Oh, right, naturally: The tunnels were witness to oil magnates in bathrobes and flip-flops.
Bruce could hear them chuckling well past seeing their lights retire. “Do I even want to know?” he said.
“You’ll catch on,” Norman said. And with that, they reached a door. A door back to the world where everyone wanted what Bruce had.
“No, wait,” he said, and he slapped Norman’s hand away from the intercom button and, for good measure, put himself in the way of the button, which had assumed for him the ruinous potential of the Red Button.
“Oh good,” Norman said, “I deserve this,” and he upturned his face and closed his eyes, waiting, it seemed, to be struck. So there it was. Strike a man and you own that man.
“Maybe I can level with you,” Bruce said. “Maybe that’s the best way to go here.”

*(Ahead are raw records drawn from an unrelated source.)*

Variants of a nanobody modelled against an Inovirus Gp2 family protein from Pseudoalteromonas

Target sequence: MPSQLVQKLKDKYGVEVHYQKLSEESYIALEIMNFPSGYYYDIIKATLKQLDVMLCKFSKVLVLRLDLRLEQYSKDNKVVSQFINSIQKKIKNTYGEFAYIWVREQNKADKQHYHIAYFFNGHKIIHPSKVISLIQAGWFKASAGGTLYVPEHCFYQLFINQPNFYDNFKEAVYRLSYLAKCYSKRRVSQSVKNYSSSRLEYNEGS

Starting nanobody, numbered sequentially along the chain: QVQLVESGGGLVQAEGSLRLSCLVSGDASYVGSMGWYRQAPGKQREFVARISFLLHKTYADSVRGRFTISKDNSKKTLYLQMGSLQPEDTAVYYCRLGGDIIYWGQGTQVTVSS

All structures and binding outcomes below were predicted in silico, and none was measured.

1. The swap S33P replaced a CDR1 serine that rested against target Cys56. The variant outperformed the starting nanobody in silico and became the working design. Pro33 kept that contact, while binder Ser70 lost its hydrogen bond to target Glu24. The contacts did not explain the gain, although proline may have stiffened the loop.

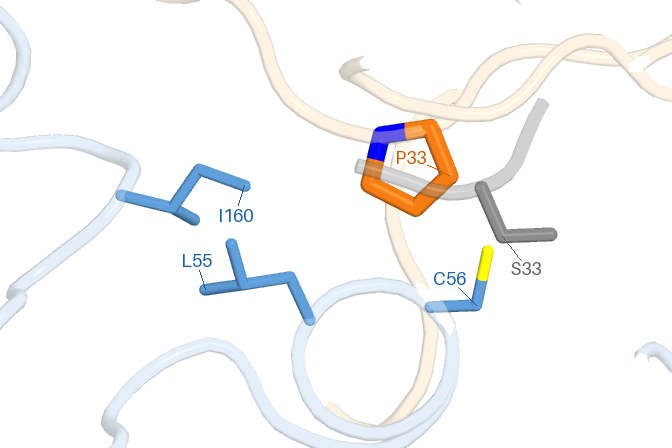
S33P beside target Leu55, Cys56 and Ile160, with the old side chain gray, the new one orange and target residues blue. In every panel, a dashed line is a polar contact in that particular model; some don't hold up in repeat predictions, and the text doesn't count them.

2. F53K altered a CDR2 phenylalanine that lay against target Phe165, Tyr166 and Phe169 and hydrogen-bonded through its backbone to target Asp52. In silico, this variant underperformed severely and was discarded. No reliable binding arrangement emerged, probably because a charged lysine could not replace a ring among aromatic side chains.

Norman narrowed his eyes and pushed Bruce out of the way with a single have-at-him. This man was incredible. Good-bye sheep, hello wolf. The door swung open just long enough for Bruce to pick himself off the floor and dive in. He nearly lost a foot in the jamb as it shut behind him with what sounded like the wheeze of an air lock. If he had been suddenly launched into space, he would not have been surprised. Already he felt the atmosphere of his grip on the world becoming less dense. He could hear Norman’s feet slapping the tile floor, which suggested they’d moved from the public arteries to something financed.
“Wait up,” he yelled, and he plunged down the hallway. At the other end were two doors, they looked like barn doors, and through the slits of their mismatch flared a light that was, even in slits, radiant. Seen from the back, Norman looked like a boxer headed into the ring. Bruce caught up with him, the doors parted, and only then did he realize he’d been subject to white noise that had grown into a din that was now the symphony of a casino packed with joy.
Oh God, he loved a casino. He’d sworn off the casinos and replaced their void with drink, but the swap had always felt short term. Unwise, too. Drink was less costly but also less lucrative, which was why, incidentally, the bank loan for
Trial by Liar
had failed him and why if he’d just done the prudent thing and continued to bet his way to freedom, etc.
He took a deep breath. An underground casino. Amazing. These days, to get to a decent casino you had to travel far, and often onto the Indian reservations, which were dry counties and annoying for it. Who wanted to poker through the night with Sprite and maraschino cherries?
The place-name was spelled out in vanity bulbs underscored with red tube lights. The Resistance Casino and Sports Lounge. By the entrance was a cherub statuette that doubled as a scanner, or so it appeared as Norman swiped a card across the cherub’s face, once for himself and once for Bruce. They stepped inside and immediately Bruce teetered on the edge of hope. Really? Hope? Yes. On his left: the world’s greatest subject for a documentary; on his right: the money to finance it just in case no one else agreed. He was excited but also relieved. As though he’d just loosened his belt after a large dinner. It had been six months since he’d dropped money in this way. And his paychecks from Interior went straight to the bank, though no amount of savings would get him and Rita out of the hole. Between them, they had eight thousand dollars and the house. And the car. Though the car was leased and the house was double-mortgaged. So they had eight thousand dollars. His credit card spending limit was a quarter of that. He couldn’t even get an advance. He felt in his pocket for his Visa.